Some of the charges included airing private conversations that were secretly recorded, without consent. But, Staver notes, many of these recordings were done in public places, such as elevators, exhibition shows, and public restaurants – where there are people around. Staver notes the witnesses admit that people could overhear them in these conversations. Staver said the real question boils down to this: "Was the conversation confidential?"
We look back in horror at the medical experiments the Nazis did during the Holocaust. They treated the victims in a subhuman manner, and they took meticulous notes through it all. Such research is widely and justifiably condemned.
How will future generations look at modern America, where hidden in laboratories is research gathered by examining the brains and hearts and lungs of unborn babies that had been killed in their mothers' wombs? Do the mothers having these abortions even knowingly consent to this?
Staver notes that an animal-rights group made an undercover recording and video in California, highlighting abuse of animals. They recorded conversations, and those conversations were not by consent of those being recorded. This is just like what Daleiden and Merritt did in the Golden State, except on behalf of unborn humans.
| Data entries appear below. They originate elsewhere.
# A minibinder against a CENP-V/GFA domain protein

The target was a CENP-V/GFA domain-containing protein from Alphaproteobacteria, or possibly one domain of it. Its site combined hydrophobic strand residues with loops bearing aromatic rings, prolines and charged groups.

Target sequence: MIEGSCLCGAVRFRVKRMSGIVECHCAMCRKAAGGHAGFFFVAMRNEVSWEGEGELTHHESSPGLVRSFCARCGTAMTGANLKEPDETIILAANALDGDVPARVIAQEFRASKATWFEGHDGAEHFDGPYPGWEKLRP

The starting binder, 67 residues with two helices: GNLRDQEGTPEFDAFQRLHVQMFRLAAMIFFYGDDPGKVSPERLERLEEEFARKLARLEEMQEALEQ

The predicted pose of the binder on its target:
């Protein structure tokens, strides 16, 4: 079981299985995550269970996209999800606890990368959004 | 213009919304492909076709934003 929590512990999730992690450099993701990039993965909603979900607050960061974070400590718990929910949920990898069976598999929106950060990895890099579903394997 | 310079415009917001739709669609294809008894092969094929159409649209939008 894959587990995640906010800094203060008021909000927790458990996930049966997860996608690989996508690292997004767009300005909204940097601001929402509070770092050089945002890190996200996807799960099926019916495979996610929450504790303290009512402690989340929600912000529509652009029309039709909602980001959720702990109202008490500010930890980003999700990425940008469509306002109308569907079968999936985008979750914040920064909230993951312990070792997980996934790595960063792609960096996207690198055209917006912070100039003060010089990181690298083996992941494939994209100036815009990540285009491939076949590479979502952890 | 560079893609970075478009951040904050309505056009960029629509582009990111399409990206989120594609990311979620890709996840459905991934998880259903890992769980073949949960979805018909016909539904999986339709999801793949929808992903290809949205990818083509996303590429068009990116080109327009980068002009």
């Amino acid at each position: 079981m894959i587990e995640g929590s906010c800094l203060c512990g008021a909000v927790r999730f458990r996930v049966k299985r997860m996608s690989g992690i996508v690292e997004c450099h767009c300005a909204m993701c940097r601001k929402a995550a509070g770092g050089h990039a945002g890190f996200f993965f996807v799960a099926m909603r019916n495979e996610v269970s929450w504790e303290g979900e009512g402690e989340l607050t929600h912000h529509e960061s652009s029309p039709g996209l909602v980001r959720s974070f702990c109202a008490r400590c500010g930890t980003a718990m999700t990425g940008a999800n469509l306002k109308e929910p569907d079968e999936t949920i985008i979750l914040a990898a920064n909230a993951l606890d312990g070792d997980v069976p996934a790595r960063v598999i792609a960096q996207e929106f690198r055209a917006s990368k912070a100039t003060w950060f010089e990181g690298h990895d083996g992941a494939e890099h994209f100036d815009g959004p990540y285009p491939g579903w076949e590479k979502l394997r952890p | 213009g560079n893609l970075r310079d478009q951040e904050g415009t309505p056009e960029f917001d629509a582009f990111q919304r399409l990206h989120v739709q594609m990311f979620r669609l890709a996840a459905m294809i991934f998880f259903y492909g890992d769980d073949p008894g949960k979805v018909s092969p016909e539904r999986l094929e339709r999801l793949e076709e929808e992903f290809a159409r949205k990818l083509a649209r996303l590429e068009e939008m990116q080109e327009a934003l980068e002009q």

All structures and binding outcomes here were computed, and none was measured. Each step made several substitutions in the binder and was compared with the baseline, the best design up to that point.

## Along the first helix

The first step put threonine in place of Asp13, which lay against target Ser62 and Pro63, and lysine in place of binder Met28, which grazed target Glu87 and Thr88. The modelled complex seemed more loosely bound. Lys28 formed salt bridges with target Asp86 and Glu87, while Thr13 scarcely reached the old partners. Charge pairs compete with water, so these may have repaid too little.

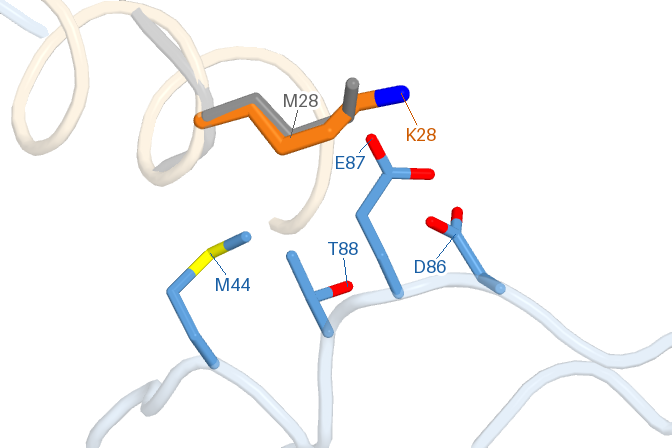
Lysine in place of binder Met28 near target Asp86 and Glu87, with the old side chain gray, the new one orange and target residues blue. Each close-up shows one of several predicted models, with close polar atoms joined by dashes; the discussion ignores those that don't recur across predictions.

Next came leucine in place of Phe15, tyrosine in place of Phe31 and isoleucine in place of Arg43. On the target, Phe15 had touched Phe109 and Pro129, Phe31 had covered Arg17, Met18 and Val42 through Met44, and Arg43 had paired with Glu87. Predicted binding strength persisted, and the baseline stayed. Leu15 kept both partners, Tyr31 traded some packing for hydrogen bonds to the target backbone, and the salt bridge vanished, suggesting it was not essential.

Said Staver: "But the state never prosecuted [the animal-rights producers]. And that information became public...and the animal abuse was ultimately addressed.... Undercover investigators do this all the time."
David Daleiden points out, "This is a dangerous precedent for citizen journalism and First Amendment civil rights across the country, sending a message that speaking truth and facts to criticize the powerful is no longer protected by our institutions."